» **WORK INSTRUCTION**:
Skipping all images, output the listing word for word.

» **DATA TO EXAMINE**:
☆ ☆ ☆ ☆

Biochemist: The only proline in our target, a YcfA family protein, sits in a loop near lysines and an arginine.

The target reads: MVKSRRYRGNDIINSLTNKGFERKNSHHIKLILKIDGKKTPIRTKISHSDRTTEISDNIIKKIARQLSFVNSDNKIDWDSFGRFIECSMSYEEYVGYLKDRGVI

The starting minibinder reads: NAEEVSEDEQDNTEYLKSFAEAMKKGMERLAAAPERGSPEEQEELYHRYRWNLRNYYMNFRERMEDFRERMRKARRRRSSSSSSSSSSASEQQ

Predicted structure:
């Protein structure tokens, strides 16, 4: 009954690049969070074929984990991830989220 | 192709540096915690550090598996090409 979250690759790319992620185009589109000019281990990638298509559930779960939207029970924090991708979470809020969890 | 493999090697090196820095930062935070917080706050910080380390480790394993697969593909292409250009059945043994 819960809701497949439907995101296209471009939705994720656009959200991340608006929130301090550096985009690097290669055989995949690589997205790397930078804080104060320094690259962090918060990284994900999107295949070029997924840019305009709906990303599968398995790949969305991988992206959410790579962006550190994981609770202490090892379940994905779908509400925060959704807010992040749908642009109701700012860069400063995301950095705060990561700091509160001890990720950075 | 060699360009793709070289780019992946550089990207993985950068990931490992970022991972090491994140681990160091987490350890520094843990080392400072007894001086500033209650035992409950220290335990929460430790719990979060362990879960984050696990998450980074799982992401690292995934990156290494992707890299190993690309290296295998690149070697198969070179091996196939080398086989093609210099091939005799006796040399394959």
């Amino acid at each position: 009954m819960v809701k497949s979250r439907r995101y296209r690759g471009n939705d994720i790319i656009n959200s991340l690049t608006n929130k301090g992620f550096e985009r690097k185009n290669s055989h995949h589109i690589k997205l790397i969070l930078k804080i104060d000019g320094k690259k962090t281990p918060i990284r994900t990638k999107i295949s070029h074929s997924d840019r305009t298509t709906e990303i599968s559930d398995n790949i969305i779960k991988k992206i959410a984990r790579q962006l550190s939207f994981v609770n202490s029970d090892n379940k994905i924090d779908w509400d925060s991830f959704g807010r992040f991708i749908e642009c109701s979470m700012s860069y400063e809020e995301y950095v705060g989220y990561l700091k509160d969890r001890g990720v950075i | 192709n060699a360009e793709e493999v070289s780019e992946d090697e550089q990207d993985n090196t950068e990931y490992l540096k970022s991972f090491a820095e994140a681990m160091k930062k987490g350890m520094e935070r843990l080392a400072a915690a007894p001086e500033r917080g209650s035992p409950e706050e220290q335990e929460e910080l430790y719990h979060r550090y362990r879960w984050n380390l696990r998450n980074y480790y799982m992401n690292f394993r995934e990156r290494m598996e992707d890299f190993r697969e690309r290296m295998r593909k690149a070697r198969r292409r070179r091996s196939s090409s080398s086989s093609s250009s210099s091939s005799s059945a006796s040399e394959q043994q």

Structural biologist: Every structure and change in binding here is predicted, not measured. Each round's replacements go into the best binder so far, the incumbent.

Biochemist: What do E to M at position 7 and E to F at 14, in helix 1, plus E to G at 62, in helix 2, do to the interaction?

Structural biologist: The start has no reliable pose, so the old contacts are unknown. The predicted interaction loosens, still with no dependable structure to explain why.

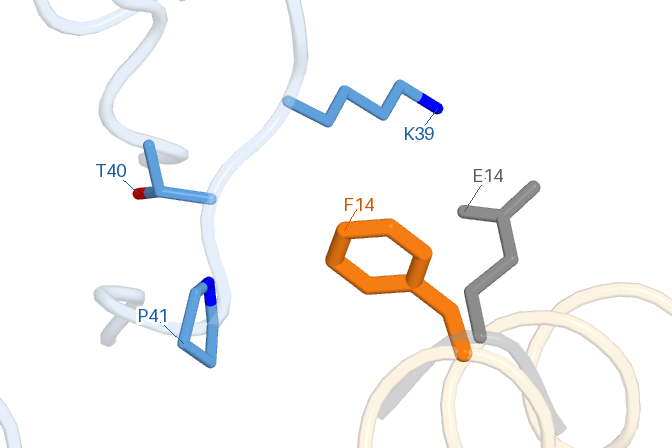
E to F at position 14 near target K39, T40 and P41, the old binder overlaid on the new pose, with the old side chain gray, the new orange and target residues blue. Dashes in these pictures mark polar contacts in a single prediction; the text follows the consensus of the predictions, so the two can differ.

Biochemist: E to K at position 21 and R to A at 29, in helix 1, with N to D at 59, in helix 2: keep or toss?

☆ ☆ ☆ ☆

» **SOLUTION**:
Biochemist: The only proline in our target, a YcfA family protein, sits in a loop near lysines and an arginine.

The target reads: MVKSRRYRGNDIINSLTNKGFERKNSHHIKLILKIDGKKTPIRTKISHSDRTTEISDNIIKKIARQLSFVNSDNKIDWDSFGRFIECSMSYEEYVGYLKDRGVI

The starting minibinder reads: NAEEVSEDEQDNTEYLKSFAEAMKKGMERLAAAPERGSPEEQEELYHRYRWNLRNYYMNFRERMEDFRERMRKARRRRSSSSSSSSSSASEQQ

Predicted structure:
């Protein structure tokens, strides 16, 4: 009954690049969070074929984990991830989220 | 192709540096915690550090598996090409 979250690759790319992620185009589109000019281990990638298509559930779960939207029970924090991708979470809020969890 | 493999090697090196820095930062935070917080706050910080380390480790394993697969593909292409250009059945043994 819960809701497949439907995101296209471009939705994720656009959200991340608006929130301090550096985009690097290669055989995949690589997205790397930078804080104060320094690259962090918060990284994900999107295949070029997924840019305009709906990303599968398995790949969305991988992206959410790579962006550190994981609770202490090892379940994905779908509400925060959704807010992040749908642009109701700012860069400063995301950095705060990561700091509160001890990720950075 | 060699360009793709070289780019992946550089990207993985950068990931490992970022991972090491994140681990160091987490350890520094843990080392400072007894001086500033209650035992409950220290335990929460430790719990979060362990879960984050696990998450980074799982992401690292995934990156290494992707890299190993690309290296295998690149070697198969070179091996196939080398086989093609210099091939005799006796040399394959």
């Amino acid at each position: 009954m819960v809701k497949s979250r439907r995101y296209r690759g471009n939705d994720i790319i656009n959200s991340l690049t608006n929130k301090g992620f550096e985009r690097k185009n290669s055989h995949h589109i690589k997205l790397i969070l930078k804080i104060d000019g320094k690259k962090t281990p918060i990284r994900t990638k999107i295949s070029h074929s997924d840019r305009t298509t709906e990303i599968s559930d398995n790949i969305i779960k991988k992206i959410a984990r790579q962006l550190s939207f994981v609770n202490s029970d090892n379940k994905i924090d779908w509400d925060s991830f959704g807010r992040f991708i749908e642009c109701s979470m700012s860069y400063e809020e995301y950095v705060g989220y990561l700091k509160d969890r001890g990720v950075i | 192709n060699a360009e793709e493999v070289s780019e992946d090697e550089q990207d993985n090196t950068e990931y490992l540096k970022s991972f090491a820095e994140a681990m160091k930062k987490g350890m520094e935070r843990l080392a400072a915690a007894p001086e500033r917080g209650s035992p409950e706050e220290q335990e929460e910080l430790y719990h979060r550090y362990r879960w984050n380390l696990r998450n980074y480790y799982m992401n690292f394993r995934e990156r290494m598996e992707d890299f190993r697969e690309r290296m295998r593909k690149a070697r198969r292409r070179r091996s196939s090409s080398s086989s093609s250009s210099s091939s005799s059945a006796s040399e394959q043994q």

Structural biologist: Every structure and change in binding here is predicted, not measured. Each round's replacements go into the best binder so far, the incumbent.

Biochemist: What do E to M at position 7 and E to F at 14, in helix 1, plus E to G at 62, in helix 2, do to the interaction?

Structural biologist: The start has no reliable pose, so the old contacts are unknown. The predicted interaction loosens, still with no dependable structure to explain why.

E to F at position 14 near target K39, T40 and P41, the old binder overlaid on the new pose, with the old side chain gray, the new orange and target residues blue. Dashes in these pictures mark polar contacts in a single prediction; the text follows the consensus of the predictions, so the two can differ.

Biochemist: E to K at position 21 and R to A at 29, in helix 1, with N to D at 59, in helix 2: keep or toss?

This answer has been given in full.